### PROBLEM TO SOLVE
Write out every line from the listing below where the string "complex" is found.
Start of MATERIAL SHOWN
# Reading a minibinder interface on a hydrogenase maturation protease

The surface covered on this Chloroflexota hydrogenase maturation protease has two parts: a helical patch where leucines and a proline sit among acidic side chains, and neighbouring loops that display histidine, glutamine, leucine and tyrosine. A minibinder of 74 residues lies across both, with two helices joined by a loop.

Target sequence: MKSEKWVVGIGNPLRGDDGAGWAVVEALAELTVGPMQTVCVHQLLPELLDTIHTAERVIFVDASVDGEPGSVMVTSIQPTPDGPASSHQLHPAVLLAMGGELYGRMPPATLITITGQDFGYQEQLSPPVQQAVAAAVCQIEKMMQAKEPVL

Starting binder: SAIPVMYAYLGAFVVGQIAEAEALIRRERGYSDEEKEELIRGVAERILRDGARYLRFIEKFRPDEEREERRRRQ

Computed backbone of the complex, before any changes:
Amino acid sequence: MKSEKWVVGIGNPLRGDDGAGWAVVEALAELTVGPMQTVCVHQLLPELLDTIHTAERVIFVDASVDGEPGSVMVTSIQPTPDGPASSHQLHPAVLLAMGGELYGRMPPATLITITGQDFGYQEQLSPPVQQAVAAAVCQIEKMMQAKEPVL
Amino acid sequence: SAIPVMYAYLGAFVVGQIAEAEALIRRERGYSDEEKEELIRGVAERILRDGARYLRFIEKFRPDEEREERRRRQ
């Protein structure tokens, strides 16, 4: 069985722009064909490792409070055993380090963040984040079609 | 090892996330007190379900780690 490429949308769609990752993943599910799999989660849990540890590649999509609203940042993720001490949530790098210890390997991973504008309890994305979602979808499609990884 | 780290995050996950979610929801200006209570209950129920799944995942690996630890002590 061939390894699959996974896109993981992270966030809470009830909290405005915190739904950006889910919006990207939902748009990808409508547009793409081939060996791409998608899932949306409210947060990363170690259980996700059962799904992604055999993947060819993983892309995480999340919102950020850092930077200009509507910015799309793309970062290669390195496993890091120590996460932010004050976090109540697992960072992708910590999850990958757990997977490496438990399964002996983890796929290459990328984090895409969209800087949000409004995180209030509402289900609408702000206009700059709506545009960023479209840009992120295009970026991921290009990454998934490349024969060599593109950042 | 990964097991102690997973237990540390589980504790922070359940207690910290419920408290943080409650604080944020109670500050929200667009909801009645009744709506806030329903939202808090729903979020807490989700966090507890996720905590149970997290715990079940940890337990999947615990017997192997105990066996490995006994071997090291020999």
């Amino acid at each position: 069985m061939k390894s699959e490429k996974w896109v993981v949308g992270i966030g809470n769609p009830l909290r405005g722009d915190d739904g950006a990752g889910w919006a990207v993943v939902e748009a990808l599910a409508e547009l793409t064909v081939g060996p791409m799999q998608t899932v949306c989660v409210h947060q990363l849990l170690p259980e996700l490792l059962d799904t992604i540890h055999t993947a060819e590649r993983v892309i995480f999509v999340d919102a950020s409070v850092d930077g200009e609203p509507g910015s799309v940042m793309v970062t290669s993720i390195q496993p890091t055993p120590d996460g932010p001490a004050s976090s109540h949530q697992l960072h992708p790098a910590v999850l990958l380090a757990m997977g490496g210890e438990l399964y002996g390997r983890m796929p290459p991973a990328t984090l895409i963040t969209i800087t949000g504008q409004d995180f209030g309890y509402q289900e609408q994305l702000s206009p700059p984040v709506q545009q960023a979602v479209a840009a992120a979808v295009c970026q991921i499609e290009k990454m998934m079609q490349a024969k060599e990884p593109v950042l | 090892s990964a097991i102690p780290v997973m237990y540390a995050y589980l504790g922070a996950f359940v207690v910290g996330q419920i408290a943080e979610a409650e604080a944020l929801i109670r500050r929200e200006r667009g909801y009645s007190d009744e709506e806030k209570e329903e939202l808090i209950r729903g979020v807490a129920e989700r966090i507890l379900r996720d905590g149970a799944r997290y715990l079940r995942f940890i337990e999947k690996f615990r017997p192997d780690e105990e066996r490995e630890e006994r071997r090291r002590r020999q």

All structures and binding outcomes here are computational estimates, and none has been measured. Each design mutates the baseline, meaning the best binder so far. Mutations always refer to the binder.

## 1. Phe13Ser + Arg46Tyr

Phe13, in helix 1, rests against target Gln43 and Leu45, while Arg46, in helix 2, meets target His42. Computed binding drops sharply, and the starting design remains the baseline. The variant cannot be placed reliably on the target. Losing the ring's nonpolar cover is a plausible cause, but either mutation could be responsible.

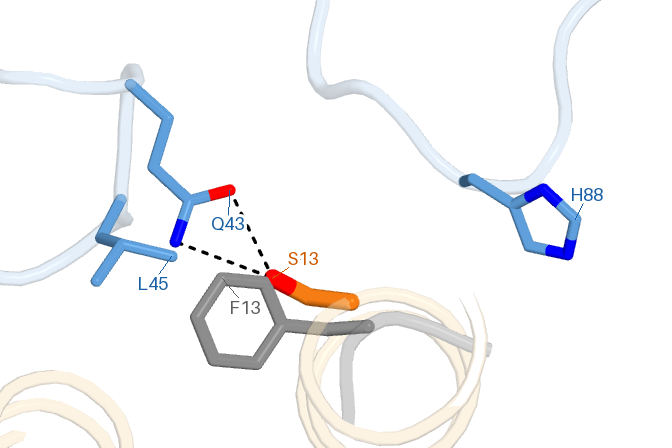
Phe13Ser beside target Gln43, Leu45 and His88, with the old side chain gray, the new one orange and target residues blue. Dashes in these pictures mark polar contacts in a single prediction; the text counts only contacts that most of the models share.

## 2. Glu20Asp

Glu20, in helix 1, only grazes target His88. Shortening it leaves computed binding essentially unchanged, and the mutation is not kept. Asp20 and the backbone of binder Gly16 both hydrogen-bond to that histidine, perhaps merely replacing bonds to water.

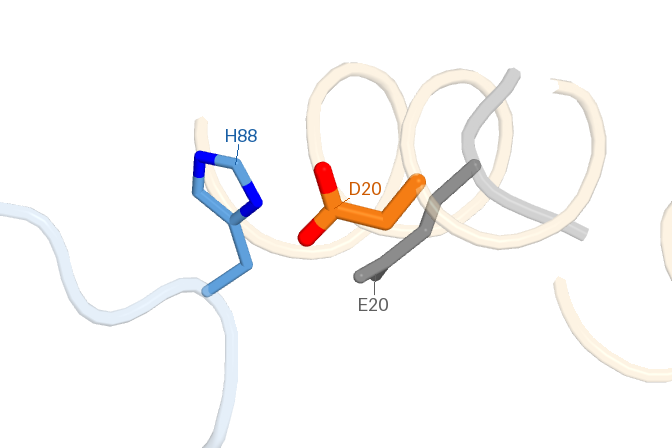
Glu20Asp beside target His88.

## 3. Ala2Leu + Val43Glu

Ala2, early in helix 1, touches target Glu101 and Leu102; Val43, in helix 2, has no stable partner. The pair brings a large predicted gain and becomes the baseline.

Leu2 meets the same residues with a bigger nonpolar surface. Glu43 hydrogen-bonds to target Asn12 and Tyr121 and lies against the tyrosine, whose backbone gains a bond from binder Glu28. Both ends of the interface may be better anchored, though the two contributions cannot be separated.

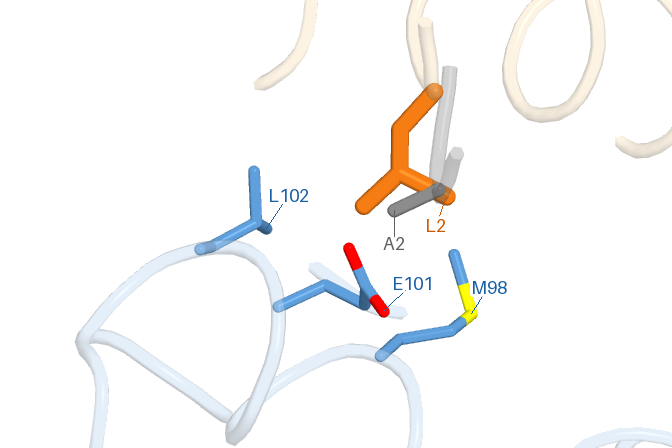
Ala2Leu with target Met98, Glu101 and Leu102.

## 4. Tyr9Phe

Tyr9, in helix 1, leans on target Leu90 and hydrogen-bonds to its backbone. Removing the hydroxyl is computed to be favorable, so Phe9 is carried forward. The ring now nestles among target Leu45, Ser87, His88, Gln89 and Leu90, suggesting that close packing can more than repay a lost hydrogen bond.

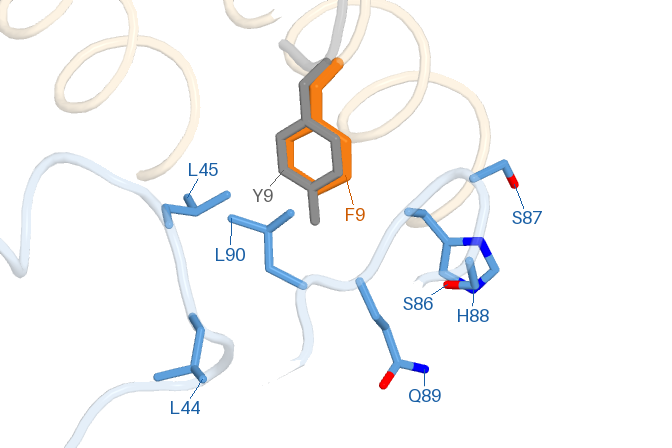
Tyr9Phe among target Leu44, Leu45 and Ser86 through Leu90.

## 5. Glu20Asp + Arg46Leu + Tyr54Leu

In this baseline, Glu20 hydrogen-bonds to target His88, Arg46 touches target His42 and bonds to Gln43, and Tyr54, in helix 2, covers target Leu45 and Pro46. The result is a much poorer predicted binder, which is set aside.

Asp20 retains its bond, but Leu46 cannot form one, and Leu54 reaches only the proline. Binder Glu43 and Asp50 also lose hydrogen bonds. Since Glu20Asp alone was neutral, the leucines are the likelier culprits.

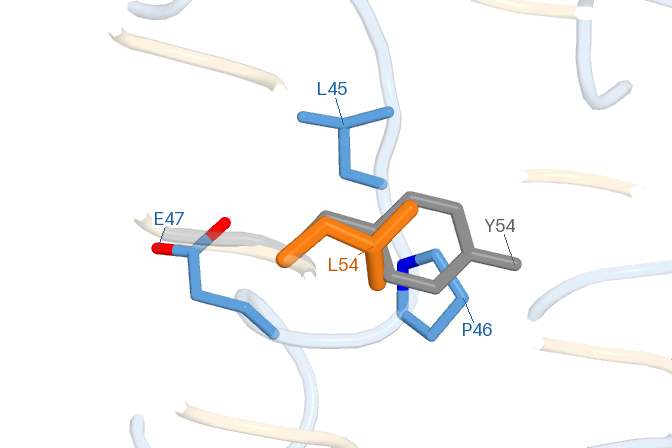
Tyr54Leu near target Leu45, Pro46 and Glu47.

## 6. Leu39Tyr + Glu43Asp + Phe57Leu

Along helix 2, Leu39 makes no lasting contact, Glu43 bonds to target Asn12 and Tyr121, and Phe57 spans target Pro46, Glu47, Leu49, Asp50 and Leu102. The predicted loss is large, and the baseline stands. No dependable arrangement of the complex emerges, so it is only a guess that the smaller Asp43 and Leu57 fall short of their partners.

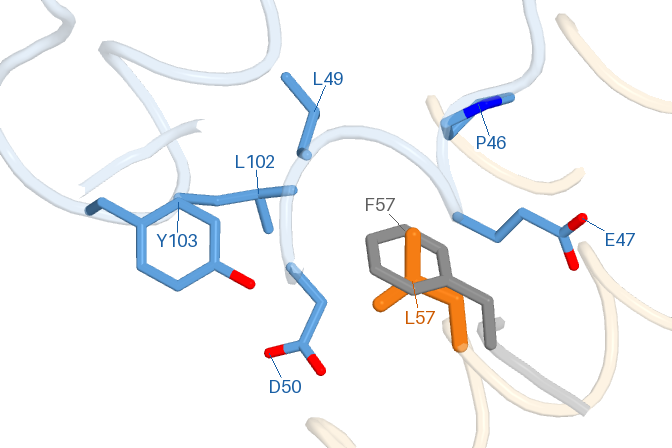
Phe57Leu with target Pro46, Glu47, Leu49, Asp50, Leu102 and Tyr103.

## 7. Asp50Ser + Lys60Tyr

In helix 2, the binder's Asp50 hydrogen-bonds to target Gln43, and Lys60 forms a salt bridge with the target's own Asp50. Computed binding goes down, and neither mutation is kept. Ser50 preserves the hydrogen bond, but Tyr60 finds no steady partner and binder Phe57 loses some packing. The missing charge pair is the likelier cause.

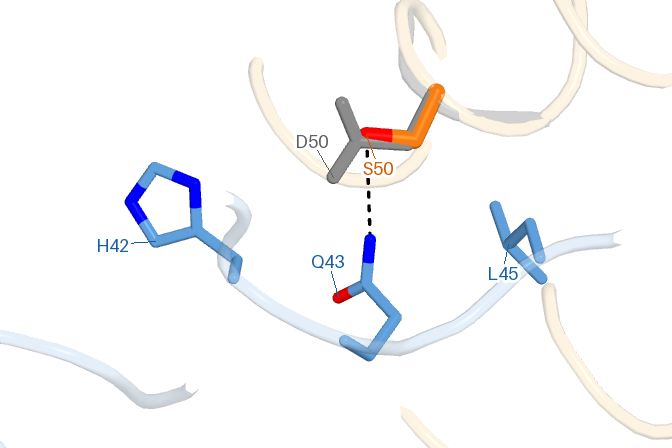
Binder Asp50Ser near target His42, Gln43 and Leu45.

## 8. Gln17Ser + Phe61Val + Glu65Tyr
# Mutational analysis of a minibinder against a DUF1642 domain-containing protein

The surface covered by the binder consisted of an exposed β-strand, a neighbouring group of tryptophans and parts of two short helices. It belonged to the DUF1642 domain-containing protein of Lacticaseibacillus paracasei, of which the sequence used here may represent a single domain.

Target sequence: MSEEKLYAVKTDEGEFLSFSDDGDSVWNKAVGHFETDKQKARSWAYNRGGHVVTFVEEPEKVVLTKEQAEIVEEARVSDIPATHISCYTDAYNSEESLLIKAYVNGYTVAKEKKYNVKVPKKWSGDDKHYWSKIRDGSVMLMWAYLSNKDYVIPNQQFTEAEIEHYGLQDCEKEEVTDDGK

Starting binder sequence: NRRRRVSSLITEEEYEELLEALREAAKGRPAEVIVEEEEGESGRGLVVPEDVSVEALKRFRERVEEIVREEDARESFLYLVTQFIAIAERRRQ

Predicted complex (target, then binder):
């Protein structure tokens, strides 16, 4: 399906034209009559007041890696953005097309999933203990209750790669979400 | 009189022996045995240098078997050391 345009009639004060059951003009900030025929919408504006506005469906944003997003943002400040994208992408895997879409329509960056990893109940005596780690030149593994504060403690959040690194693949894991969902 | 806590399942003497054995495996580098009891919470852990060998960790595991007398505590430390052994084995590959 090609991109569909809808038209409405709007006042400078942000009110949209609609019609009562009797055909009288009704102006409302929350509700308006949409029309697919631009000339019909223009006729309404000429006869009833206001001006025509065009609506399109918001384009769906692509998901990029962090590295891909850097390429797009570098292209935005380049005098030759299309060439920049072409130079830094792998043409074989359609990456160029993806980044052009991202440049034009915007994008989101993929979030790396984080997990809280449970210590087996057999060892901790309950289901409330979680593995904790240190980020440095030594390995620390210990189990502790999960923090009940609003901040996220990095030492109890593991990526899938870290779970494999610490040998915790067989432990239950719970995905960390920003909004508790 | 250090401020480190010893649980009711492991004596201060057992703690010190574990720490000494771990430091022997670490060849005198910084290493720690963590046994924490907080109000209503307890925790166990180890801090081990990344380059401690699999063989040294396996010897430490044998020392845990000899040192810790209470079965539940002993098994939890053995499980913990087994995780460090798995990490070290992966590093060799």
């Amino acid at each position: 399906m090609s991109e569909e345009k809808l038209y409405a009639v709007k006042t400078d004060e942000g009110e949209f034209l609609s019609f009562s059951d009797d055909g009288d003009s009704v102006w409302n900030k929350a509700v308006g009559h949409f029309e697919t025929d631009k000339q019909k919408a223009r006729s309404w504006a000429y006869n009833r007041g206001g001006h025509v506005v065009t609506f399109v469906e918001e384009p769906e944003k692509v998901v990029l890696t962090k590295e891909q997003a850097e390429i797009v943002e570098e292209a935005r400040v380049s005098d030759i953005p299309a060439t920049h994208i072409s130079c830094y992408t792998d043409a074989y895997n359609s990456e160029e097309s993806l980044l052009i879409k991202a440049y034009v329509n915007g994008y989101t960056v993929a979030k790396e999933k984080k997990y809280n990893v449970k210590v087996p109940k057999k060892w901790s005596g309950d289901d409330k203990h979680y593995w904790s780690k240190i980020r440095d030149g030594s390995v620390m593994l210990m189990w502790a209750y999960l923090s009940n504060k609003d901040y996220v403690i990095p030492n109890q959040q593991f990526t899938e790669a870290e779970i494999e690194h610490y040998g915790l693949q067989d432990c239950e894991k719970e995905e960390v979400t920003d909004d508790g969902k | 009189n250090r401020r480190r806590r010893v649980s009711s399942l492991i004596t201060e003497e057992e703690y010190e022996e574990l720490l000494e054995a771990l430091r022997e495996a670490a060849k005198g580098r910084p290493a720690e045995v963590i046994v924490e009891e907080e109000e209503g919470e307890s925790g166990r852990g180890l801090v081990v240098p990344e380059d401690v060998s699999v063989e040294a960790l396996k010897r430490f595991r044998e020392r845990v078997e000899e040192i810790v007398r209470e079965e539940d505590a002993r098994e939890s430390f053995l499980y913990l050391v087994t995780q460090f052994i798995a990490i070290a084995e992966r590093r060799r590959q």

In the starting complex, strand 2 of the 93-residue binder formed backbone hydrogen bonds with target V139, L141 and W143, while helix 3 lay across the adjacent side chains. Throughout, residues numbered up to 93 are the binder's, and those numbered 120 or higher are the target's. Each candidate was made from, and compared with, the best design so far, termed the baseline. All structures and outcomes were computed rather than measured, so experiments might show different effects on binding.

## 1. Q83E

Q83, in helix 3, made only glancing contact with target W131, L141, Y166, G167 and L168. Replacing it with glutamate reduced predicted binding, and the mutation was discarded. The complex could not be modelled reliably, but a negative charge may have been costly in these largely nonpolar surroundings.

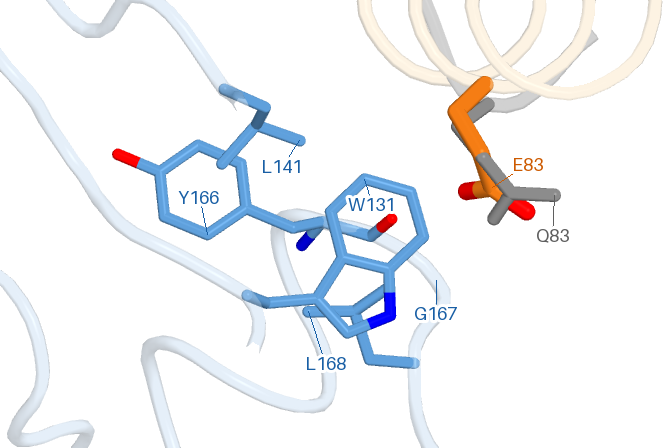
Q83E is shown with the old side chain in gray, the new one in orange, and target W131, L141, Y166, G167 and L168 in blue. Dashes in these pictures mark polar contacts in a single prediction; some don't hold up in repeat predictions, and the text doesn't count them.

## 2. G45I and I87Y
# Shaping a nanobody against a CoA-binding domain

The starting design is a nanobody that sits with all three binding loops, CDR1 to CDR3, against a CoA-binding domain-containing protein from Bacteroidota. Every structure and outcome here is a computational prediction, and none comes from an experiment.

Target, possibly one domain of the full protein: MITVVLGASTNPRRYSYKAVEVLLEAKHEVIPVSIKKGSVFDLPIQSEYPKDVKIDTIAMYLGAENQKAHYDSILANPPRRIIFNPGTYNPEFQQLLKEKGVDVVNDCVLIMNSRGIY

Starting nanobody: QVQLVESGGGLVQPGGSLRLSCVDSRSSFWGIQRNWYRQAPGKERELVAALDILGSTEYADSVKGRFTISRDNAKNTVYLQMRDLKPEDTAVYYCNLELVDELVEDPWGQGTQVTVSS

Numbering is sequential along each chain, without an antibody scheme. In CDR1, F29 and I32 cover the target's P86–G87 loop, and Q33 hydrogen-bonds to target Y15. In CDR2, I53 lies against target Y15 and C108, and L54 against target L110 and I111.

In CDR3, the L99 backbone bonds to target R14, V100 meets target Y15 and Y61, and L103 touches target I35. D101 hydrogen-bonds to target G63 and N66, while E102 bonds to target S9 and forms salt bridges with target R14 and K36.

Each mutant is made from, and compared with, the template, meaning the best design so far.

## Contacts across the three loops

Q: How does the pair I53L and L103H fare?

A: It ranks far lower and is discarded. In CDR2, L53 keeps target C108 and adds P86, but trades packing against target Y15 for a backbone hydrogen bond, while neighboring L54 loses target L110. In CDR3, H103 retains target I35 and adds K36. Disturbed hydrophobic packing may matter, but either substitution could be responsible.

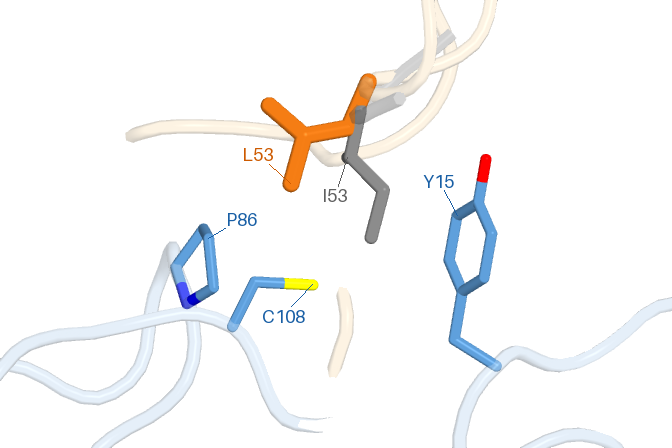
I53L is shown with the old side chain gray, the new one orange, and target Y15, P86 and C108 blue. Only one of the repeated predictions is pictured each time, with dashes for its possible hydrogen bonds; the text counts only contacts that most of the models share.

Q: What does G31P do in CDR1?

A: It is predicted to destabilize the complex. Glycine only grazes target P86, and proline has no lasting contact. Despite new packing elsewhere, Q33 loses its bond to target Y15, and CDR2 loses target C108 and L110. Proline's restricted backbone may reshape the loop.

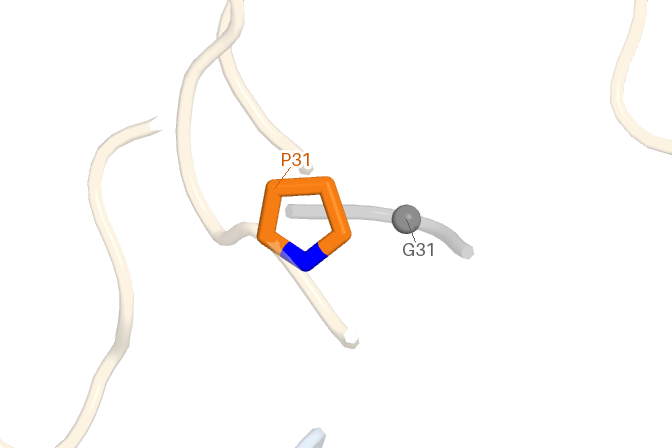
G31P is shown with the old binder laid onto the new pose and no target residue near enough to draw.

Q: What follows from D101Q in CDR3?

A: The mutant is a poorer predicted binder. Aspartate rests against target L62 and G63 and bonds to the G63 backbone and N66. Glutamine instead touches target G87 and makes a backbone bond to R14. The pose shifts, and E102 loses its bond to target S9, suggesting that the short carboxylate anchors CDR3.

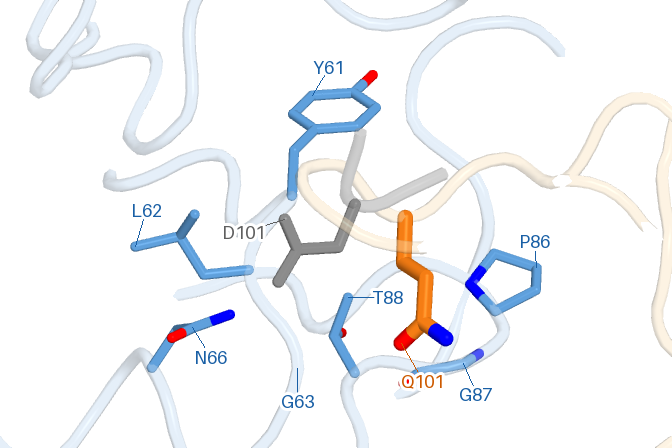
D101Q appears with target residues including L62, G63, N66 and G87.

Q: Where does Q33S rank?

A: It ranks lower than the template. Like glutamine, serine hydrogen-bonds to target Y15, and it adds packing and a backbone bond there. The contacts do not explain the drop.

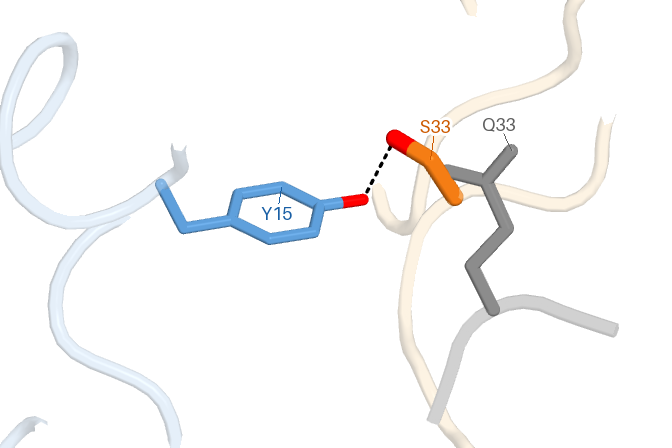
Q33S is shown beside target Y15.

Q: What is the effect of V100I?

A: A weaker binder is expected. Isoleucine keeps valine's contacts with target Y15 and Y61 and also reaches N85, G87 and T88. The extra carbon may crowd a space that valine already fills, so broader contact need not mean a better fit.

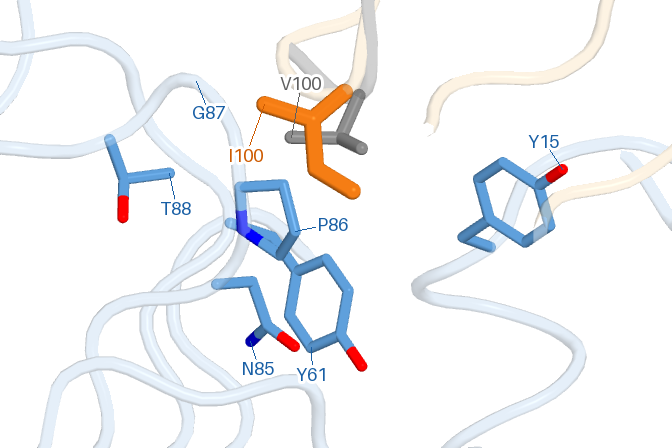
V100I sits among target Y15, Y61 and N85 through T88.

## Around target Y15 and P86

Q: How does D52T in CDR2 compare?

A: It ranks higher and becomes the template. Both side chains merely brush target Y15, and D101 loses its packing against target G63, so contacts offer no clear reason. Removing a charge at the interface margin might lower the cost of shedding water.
End of MATERIAL SHOWN
### YOUR RESPONSE
Computed backbone of the complex, before any changes:
Along helix 2, Leu39 makes no lasting contact, Glu43 bonds to target Asn12 and Tyr121, and Phe57 spans target Pro46, Glu47, Leu49, Asp50 and Leu102. The predicted loss is large, and the baseline stands. No dependable arrangement of the complex emerges, so it is only a guess that the smaller Asp43 and Leu57 fall short of their partners.
Predicted complex (target, then binder):
In the starting complex, strand 2 of the 93-residue binder formed backbone hydrogen bonds with target V139, L141 and W143, while helix 3 lay across the adjacent side chains. Throughout, residues numbered up to 93 are the binder's, and those numbered 120 or higher are the target's. Each candidate was made from, and compared with, the best design so far, termed the baseline. All structures and outcomes were computed rather than measured, so experiments might show different effects on binding.
Q83, in helix 3, made only glancing contact with target W131, L141, Y166, G167 and L168. Replacing it with glutamate reduced predicted binding, and the mutation was discarded. The complex could not be modelled reliably, but a negative charge may have been costly in these largely nonpolar surroundings.
A: It is predicted to destabilize the complex. Glycine only grazes target P86, and proline has no lasting contact. Despite new packing elsewhere, Q33 loses its bond to target Y15, and CDR2 loses target C108 and L110. Proline's restricted backbone may reshape the loop.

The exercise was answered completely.